[Start of Attachment]

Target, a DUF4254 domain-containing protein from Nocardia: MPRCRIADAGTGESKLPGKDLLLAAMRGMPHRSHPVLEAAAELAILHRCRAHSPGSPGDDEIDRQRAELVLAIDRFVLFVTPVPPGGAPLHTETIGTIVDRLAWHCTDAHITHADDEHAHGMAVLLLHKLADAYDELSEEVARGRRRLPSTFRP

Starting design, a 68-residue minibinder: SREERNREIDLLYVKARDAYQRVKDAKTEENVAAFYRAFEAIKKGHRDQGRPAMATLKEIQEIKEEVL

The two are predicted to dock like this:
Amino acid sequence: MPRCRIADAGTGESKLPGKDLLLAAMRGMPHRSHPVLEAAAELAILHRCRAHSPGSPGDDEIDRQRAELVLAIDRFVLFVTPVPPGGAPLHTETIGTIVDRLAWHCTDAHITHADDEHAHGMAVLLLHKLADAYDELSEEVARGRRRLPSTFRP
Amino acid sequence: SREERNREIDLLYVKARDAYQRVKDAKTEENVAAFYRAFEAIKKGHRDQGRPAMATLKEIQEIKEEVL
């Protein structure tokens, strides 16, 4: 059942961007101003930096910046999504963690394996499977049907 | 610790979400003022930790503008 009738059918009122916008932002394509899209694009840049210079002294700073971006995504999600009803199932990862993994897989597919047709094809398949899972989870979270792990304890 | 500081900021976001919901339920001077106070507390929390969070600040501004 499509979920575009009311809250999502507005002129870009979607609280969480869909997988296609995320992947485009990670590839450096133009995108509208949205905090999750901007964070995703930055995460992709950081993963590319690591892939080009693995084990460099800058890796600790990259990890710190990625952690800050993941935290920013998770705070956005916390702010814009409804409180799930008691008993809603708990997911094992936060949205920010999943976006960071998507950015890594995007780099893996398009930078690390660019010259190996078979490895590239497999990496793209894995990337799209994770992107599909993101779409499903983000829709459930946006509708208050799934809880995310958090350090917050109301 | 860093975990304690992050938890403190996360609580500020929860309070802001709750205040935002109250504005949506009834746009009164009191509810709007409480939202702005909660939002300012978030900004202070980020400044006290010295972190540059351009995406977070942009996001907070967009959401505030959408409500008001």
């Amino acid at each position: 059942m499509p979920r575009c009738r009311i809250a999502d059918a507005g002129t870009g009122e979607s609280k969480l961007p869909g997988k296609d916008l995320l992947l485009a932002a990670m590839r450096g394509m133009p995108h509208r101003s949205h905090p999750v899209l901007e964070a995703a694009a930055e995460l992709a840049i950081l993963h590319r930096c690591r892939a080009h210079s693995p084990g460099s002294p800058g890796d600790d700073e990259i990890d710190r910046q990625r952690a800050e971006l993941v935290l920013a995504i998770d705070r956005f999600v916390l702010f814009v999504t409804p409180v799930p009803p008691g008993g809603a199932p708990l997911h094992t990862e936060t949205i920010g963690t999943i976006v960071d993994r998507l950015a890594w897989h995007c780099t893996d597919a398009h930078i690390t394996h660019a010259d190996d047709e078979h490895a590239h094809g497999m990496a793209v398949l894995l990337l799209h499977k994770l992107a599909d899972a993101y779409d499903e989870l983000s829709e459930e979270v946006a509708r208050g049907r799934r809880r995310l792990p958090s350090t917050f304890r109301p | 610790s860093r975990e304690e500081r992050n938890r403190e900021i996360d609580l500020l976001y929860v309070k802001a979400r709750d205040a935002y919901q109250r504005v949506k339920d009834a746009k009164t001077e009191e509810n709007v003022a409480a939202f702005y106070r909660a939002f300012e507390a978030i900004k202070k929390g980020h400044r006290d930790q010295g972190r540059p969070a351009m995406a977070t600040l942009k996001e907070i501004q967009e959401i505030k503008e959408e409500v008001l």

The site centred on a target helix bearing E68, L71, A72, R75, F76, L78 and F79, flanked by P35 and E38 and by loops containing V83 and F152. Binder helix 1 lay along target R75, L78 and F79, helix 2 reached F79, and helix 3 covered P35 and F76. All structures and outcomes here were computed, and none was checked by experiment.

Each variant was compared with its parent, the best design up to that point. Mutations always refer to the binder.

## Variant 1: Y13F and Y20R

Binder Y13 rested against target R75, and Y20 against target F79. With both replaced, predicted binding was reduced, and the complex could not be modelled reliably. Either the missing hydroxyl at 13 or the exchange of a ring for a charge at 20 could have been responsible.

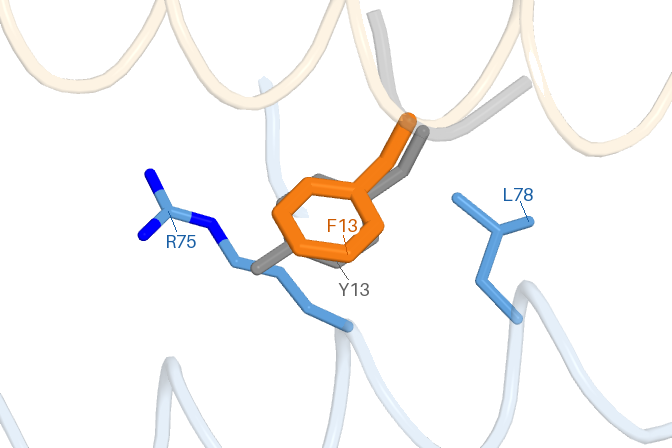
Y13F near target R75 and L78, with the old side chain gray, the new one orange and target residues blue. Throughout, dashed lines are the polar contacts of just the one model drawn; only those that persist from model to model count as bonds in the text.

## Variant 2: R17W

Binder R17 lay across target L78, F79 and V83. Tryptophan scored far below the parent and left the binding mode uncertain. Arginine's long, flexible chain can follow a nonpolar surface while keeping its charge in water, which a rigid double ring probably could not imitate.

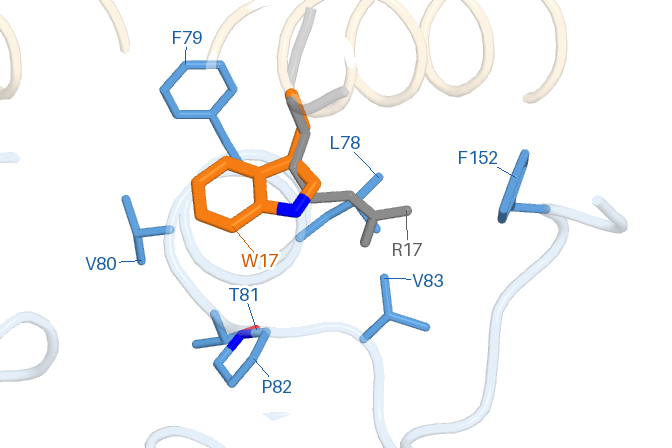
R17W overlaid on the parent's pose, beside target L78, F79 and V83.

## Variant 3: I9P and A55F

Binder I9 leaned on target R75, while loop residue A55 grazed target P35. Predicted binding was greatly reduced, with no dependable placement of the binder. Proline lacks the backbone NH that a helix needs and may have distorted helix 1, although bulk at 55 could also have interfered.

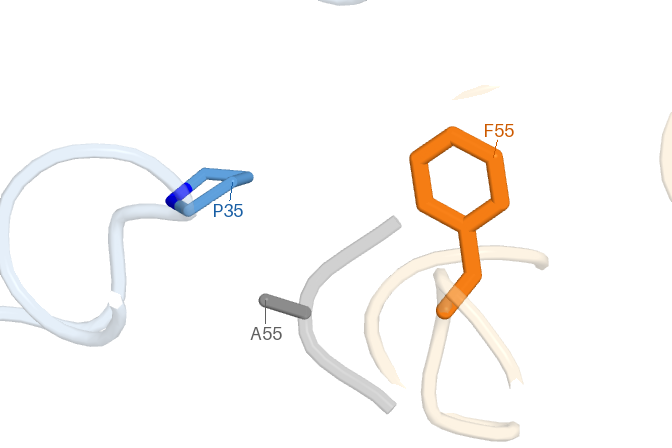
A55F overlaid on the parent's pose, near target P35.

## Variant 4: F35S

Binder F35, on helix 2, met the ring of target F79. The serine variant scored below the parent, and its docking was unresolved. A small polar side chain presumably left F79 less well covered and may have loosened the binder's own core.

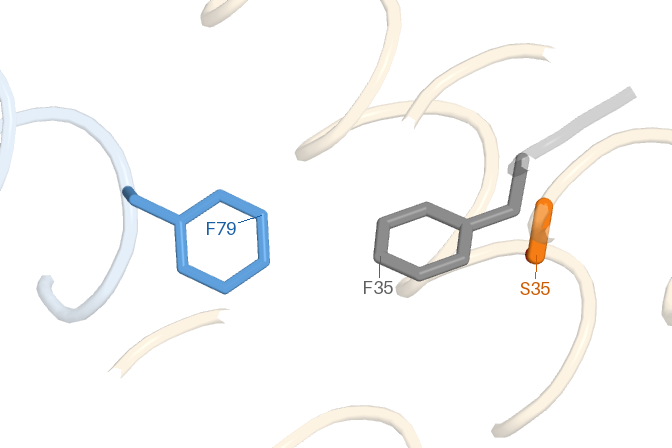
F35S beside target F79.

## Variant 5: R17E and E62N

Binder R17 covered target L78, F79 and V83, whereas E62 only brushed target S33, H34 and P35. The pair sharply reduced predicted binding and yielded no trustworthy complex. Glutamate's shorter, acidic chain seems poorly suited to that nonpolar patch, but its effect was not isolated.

[End of Attachment]

Drop the pictures; return the lines above from the line containing "## Variant 3: I9P and A55F" to the line containing "## Variant 4: F35S", both included, exactly.

## Variant 3: I9P and A55F

Binder I9 leaned on target R75, while loop residue A55 grazed target P35. Predicted binding was greatly reduced, with no dependable placement of the binder. Proline lacks the backbone NH that a helix needs and may have distorted helix 1, although bulk at 55 could also have interfered.

A55F overlaid on the parent's pose, near target P35.

## Variant 4: F35S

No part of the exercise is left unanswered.